NTT東日本は、公共の場所や飲食店などにおいて、誰でもインターネットが利用できる「サービス(「公衆かんたんタブレット」(仮称))の技術検証などのトライアルを実施すると発表した。このトライアルで、新潟県長岡市と山形県山形市の一部地域において、約3カ月間、NTT東日本が提供するNFCによる個人認証(ログイン)機能を備えたタブレット端末をご提供し、セキュアかつ簡易に利用できる認証機能などに関する技術検証を行う。NTT東日本は「公衆かんたんタブレット」のサービス化などだけでははく、「地方創生」を目指した取り組みを進めていく方針だ。
このトライアルが狙うものは、商店街やカフェ、公民館といった日頃地域の方々が多く集まる場所に、NFC対応ICカードなどをかざすことで個人認証(ログイン)が可能なタブレット端末を、インターネットに馴染みのない方々の生活動線上に設置する。そして、セキュアかつ簡易に利用できる認証機能に関する技術検証、シンプルでわかりやすい画面デザインに関する評価・検証および地方創生への効果検証などのトライアルを行うことである。

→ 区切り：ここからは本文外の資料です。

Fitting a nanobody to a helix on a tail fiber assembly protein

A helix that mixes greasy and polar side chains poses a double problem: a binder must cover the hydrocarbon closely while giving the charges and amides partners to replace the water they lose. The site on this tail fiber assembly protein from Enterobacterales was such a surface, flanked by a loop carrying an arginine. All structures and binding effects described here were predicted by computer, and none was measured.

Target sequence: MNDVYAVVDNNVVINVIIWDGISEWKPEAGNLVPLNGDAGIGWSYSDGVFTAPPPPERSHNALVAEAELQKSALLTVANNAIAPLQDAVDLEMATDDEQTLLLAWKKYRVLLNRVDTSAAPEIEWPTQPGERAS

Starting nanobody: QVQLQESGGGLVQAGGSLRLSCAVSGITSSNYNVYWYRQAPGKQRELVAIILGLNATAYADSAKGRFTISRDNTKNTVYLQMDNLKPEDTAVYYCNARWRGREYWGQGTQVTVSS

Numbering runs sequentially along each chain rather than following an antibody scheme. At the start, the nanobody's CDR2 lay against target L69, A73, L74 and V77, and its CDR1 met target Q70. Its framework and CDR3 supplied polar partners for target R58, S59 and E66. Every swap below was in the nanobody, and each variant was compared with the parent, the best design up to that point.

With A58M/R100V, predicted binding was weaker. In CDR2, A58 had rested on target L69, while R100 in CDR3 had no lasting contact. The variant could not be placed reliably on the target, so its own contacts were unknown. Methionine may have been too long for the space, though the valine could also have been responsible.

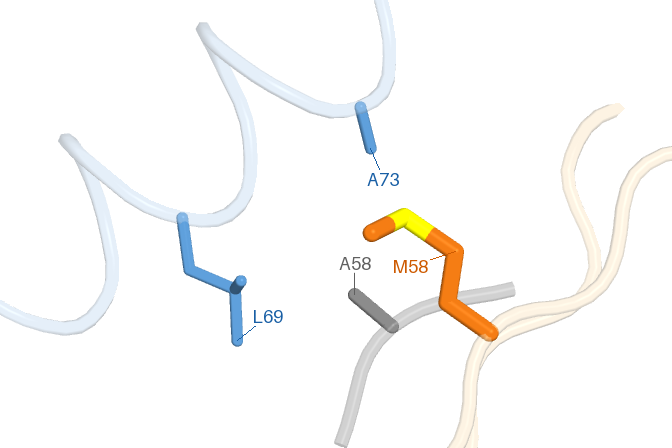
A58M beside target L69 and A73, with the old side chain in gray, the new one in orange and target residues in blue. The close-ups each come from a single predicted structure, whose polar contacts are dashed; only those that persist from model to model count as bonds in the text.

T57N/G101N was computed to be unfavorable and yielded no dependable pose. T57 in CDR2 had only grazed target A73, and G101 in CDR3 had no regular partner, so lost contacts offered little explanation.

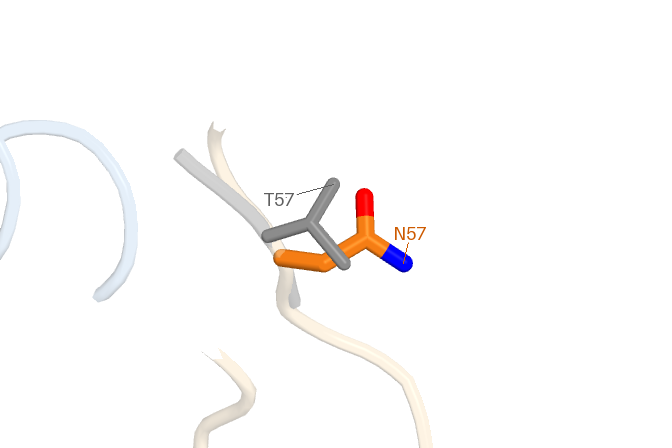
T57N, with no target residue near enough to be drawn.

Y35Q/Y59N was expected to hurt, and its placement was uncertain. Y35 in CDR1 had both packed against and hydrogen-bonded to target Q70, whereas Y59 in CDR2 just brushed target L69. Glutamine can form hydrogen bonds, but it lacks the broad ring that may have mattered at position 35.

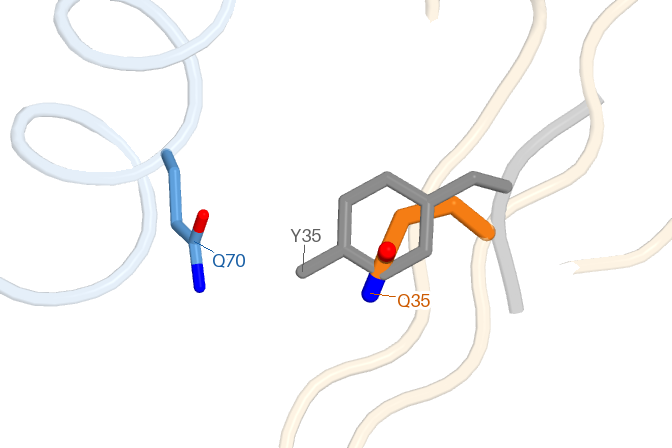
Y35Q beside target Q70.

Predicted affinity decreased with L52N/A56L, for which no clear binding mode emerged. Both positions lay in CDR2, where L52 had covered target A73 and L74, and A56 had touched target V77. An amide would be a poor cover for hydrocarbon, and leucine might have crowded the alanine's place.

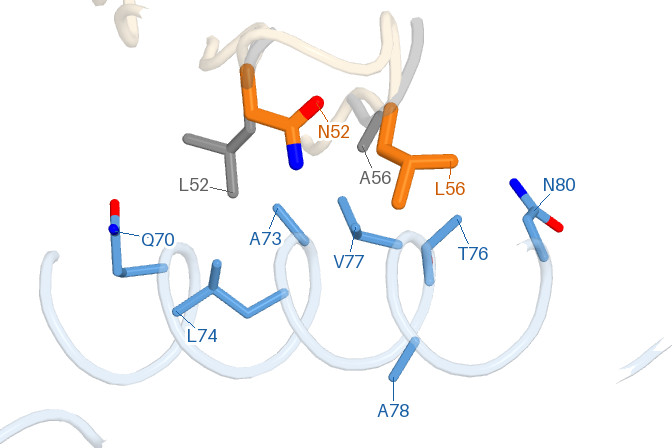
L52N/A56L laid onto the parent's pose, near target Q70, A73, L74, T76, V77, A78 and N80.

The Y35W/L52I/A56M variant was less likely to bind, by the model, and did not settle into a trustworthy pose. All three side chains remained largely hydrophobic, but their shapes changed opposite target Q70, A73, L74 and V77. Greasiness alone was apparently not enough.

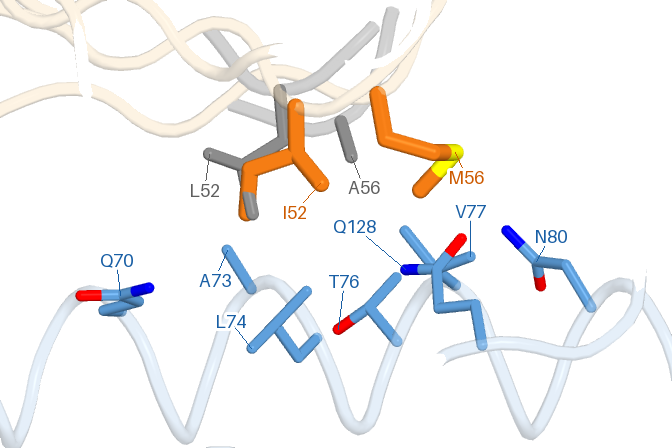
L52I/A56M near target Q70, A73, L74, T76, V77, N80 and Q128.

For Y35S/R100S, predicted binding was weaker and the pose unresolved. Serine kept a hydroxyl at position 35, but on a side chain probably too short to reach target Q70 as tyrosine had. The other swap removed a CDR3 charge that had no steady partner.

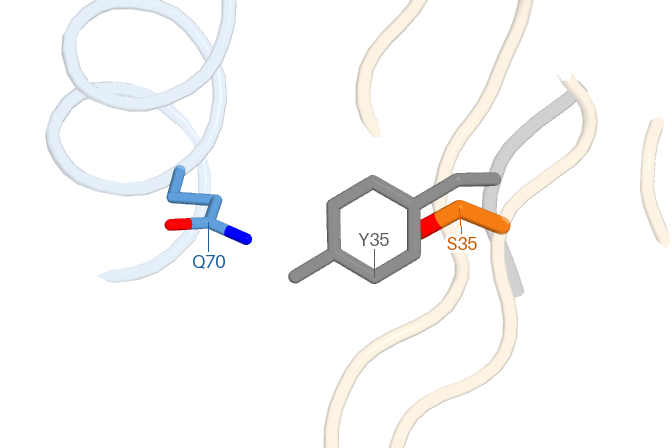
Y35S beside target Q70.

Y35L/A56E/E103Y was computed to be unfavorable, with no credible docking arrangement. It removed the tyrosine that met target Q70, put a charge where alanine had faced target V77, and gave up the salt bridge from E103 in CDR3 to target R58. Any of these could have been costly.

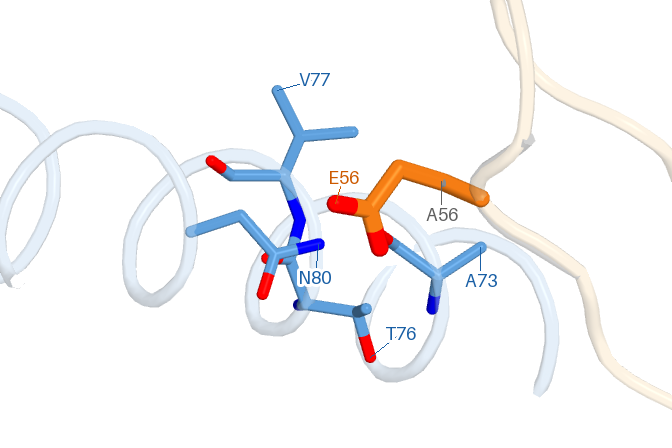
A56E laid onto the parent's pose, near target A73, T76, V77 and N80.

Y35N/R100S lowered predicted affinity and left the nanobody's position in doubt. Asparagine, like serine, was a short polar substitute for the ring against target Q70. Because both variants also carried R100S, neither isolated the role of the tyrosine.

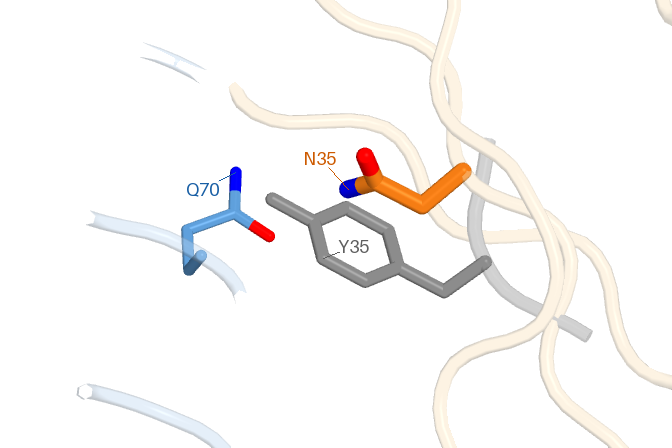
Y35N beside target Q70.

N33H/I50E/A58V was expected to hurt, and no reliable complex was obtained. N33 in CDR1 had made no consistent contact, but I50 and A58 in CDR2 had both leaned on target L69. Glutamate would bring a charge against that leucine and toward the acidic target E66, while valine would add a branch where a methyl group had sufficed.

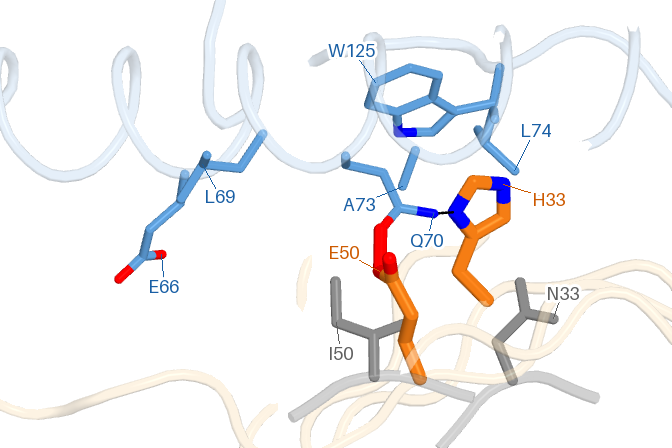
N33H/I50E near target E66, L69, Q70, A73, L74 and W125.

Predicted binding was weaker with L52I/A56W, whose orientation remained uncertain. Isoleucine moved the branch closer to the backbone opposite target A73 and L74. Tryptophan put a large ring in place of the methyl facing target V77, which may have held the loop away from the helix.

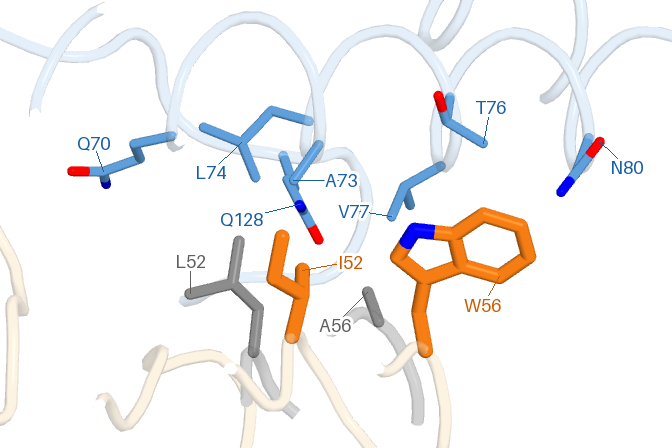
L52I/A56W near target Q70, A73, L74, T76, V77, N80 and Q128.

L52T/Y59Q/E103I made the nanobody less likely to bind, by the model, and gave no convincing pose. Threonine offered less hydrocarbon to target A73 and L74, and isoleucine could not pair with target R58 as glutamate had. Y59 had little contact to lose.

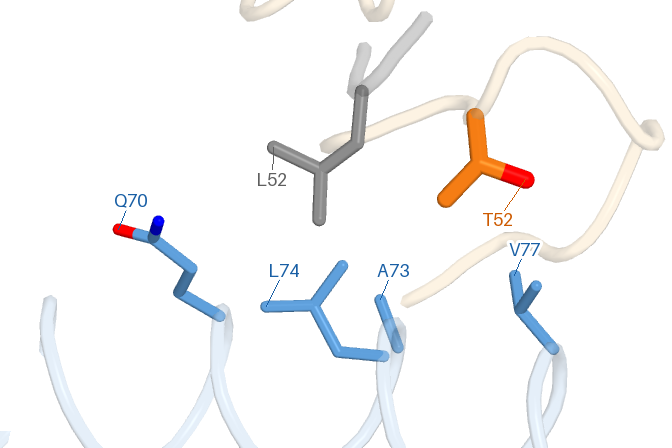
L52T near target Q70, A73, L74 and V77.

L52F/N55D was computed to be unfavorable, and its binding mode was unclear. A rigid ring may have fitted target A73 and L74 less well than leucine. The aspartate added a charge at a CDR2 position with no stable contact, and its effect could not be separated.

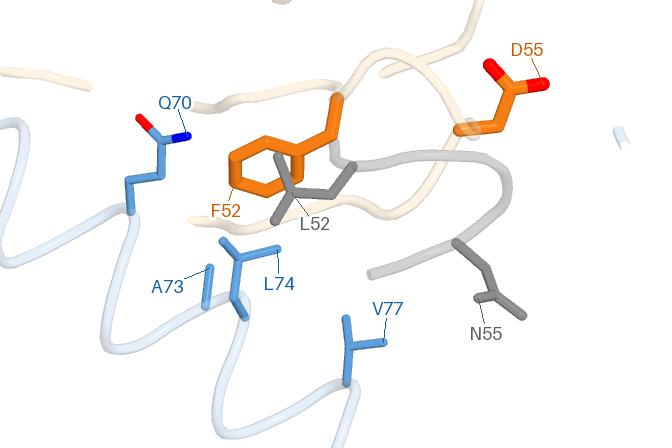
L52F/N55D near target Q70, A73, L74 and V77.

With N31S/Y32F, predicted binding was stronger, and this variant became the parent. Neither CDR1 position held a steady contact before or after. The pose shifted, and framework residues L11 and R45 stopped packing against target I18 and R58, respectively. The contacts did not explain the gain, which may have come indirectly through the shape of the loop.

トライアルで、個人認証機能により一時的に専用端末化したタブレット端末のポータル画面上に、(1)自治体からのお知らせ、(2)商店街からのお知らせ、(3)交通機関運行状況、(4)地図、(5)ニュース、(6)天気予報、(7)TV番組表、(8)雑誌読み放題、(9)写真アルバム、(10)メール、(11)検索、(12)個人のご要望に基づいたコンテンツ(旅行予約など)、といった公衆電話以上の機能を用意する。
現時点で実施が決定している地域は、新潟県長岡市大手通2-2-6 ながおか市民センター1階の「タニタカフェ」:6月24日~9月30日と山形県山形市七日町の七日町商店街の7店舗:7月14日~2015年9月30日の2カ所である。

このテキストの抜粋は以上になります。